> Work item
Which lines in the records below include the word "here"? Report each of them in full.

> Given data

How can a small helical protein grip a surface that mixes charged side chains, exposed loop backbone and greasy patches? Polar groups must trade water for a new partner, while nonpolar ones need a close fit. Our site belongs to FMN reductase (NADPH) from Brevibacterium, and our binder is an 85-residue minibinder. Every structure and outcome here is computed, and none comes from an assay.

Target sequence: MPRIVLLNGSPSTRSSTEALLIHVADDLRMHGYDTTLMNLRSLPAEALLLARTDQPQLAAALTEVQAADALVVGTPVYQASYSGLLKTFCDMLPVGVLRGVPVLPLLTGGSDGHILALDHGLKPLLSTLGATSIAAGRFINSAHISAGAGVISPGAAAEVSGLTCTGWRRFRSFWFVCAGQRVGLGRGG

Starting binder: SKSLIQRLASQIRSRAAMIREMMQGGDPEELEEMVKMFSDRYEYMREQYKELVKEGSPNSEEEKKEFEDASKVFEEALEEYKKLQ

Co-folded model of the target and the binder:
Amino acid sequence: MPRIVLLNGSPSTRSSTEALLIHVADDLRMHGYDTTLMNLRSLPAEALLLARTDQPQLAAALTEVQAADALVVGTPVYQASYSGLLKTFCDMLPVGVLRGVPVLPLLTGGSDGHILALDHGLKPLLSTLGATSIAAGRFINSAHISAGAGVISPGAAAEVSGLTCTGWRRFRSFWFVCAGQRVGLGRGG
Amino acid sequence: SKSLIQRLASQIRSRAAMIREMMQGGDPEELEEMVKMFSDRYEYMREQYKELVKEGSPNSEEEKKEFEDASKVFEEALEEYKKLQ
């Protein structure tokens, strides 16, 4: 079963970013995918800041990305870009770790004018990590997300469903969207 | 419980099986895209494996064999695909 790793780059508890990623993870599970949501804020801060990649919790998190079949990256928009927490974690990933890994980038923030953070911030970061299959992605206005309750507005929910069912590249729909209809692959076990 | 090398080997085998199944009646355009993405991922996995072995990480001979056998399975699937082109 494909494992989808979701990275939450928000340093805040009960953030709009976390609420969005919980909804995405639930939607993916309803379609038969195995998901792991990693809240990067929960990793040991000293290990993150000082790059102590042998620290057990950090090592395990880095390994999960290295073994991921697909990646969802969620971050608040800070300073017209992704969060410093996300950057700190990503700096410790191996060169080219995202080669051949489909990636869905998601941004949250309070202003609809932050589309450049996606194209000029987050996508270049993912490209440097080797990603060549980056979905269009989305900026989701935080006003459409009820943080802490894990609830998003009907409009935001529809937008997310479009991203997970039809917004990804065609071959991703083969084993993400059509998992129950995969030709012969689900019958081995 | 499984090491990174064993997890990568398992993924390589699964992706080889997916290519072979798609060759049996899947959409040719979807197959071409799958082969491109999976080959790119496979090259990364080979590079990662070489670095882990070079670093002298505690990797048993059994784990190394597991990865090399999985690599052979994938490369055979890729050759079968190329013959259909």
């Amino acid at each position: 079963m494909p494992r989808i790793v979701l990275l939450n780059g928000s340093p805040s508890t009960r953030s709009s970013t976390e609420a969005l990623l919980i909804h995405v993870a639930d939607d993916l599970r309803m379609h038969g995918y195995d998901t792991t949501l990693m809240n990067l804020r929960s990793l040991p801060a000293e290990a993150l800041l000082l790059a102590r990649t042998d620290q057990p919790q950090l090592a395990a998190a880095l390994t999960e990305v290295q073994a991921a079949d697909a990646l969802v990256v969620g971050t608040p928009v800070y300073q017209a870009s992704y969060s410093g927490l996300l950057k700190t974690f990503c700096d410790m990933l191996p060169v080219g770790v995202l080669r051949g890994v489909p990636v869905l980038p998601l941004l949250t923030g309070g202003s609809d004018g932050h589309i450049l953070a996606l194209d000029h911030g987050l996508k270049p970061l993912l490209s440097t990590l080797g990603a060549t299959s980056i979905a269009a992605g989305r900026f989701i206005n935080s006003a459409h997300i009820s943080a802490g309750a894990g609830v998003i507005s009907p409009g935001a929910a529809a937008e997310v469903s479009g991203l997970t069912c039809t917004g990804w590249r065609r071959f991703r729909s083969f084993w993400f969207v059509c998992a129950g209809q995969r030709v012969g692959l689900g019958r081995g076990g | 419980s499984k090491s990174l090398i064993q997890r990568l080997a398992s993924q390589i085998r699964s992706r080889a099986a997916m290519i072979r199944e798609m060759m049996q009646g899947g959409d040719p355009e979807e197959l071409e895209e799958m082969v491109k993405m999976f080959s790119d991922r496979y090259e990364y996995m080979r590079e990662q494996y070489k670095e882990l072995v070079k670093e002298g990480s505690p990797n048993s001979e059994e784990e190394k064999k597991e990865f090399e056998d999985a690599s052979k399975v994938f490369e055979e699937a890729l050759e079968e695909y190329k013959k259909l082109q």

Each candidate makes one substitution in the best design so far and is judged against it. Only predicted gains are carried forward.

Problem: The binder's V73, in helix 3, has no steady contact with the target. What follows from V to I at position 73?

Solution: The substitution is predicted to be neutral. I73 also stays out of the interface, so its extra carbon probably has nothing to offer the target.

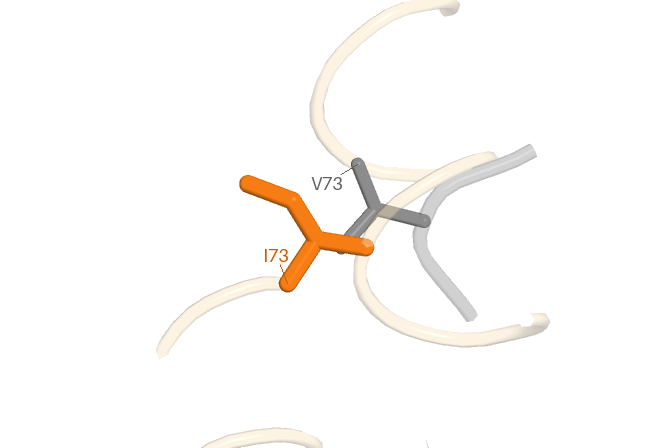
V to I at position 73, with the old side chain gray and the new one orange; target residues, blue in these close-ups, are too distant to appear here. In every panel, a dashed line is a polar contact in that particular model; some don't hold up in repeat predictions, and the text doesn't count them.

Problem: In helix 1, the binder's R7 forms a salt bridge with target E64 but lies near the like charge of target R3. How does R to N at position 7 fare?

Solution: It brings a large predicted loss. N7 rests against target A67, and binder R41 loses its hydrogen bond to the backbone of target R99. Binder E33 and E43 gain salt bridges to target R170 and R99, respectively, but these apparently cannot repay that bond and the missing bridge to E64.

> Answer box
How can a small helical protein grip a surface that mixes charged side chains, exposed loop backbone and greasy patches? Polar groups must trade water for a new partner, while nonpolar ones need a close fit. Our site belongs to FMN reductase (NADPH) from Brevibacterium, and our binder is an 85-residue minibinder. Every structure and outcome here is computed, and none comes from an assay.
V to I at position 73, with the old side chain gray and the new one orange; target residues, blue in these close-ups, are too distant to appear here. In every panel, a dashed line is a polar contact in that particular model; some don't hold up in repeat predictions, and the text doesn't count them.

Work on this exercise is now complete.